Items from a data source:
----

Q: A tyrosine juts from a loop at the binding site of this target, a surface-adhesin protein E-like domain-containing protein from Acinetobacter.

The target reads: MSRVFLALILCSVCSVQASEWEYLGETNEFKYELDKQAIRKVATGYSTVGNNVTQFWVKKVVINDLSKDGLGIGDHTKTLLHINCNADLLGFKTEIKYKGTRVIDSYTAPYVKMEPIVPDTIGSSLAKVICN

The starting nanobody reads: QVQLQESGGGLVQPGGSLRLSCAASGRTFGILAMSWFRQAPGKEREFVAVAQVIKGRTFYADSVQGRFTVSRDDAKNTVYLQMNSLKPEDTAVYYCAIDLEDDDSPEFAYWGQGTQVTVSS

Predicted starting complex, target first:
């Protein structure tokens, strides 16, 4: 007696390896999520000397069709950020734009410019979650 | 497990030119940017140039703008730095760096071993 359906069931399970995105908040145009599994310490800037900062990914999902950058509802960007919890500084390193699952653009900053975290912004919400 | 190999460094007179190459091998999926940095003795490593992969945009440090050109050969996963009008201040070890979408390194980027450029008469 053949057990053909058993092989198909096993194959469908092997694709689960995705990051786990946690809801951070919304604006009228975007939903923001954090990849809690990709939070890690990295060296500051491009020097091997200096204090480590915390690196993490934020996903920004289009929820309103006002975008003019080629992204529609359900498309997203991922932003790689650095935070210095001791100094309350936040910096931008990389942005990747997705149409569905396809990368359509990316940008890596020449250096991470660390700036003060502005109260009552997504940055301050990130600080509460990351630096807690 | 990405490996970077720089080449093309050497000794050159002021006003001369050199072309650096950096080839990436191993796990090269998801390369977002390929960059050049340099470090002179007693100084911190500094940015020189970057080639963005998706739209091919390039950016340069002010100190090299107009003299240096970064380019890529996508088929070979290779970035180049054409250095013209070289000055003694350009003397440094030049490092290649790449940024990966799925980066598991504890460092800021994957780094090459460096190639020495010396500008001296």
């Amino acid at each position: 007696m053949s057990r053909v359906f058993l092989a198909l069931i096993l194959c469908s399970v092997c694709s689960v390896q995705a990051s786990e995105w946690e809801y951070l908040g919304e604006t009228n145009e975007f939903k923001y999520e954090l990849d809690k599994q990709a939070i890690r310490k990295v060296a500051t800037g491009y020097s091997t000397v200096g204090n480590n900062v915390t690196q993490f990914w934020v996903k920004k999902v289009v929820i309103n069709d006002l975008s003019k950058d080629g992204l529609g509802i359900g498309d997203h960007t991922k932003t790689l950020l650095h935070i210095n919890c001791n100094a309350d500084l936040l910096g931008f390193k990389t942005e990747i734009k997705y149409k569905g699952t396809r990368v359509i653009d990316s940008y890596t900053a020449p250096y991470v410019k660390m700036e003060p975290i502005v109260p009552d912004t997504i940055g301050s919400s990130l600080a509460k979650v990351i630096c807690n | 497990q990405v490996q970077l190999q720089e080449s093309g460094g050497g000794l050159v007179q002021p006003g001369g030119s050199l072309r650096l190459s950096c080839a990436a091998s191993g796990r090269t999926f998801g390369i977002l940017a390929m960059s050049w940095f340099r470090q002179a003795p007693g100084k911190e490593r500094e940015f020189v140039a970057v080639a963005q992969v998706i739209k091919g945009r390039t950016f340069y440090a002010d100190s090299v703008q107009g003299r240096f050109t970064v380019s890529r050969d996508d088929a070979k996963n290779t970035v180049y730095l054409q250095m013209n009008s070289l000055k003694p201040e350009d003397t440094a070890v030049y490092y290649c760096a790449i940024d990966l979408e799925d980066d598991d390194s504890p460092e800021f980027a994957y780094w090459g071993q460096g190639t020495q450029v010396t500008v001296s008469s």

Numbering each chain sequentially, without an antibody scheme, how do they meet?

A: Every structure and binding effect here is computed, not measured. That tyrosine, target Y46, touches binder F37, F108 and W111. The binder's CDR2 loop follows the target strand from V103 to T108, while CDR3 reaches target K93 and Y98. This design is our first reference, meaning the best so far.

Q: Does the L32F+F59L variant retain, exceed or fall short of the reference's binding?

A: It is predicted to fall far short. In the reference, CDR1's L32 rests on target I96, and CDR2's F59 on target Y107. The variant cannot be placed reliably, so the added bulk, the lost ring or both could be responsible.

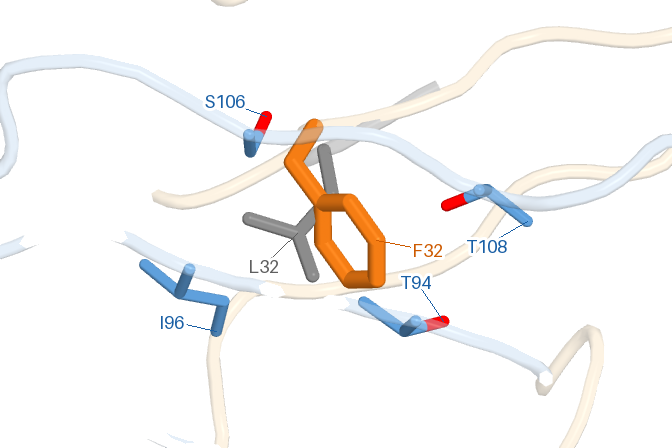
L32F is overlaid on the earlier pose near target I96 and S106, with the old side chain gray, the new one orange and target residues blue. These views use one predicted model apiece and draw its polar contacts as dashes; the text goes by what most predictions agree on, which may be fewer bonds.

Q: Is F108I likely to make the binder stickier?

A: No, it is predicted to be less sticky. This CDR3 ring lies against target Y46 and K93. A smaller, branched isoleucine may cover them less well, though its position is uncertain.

----

_How to complete this task_:
Scan the entries above for the line containing "Predicted starting complex, target", and copy it and all lines after it exactly, down to and including the line containing "structure tokens, strides".

_Answer to this problem_:
Predicted starting complex, target first:
């Protein structure tokens, strides 16, 4: 007696390896999520000397069709950020734009410019979650 | 497990030119940017140039703008730095760096071993 359906069931399970995105908040145009599994310490800037900062990914999902950058509802960007919890500084390193699952653009900053975290912004919400 | 190999460094007179190459091998999926940095003795490593992969945009440090050109050969996963009008201040070890979408390194980027450029008469 053949057990053909058993092989198909096993194959469908092997694709689960995705990051786990946690809801951070919304604006009228975007939903923001954090990849809690990709939070890690990295060296500051491009020097091997200096204090480590915390690196993490934020996903920004289009929820309103006002975008003019080629992204529609359900498309997203991922932003790689650095935070210095001791100094309350936040910096931008990389942005990747997705149409569905396809990368359509990316940008890596020449250096991470660390700036003060502005109260009552997504940055301050990130600080509460990351630096807690 | 990405490996970077720089080449093309050497000794050159002021006003001369050199072309650096950096080839990436191993796990090269998801390369977002390929960059050049340099470090002179007693100084911190500094940015020189970057080639963005998706739209091919390039950016340069002010100190090299107009003299240096970064380019890529996508088929070979290779970035180049054409250095013209070289000055003694350009003397440094030049490092290649790449940024990966799925980066598991504890460092800021994957780094090459460096190639020495010396500008001296």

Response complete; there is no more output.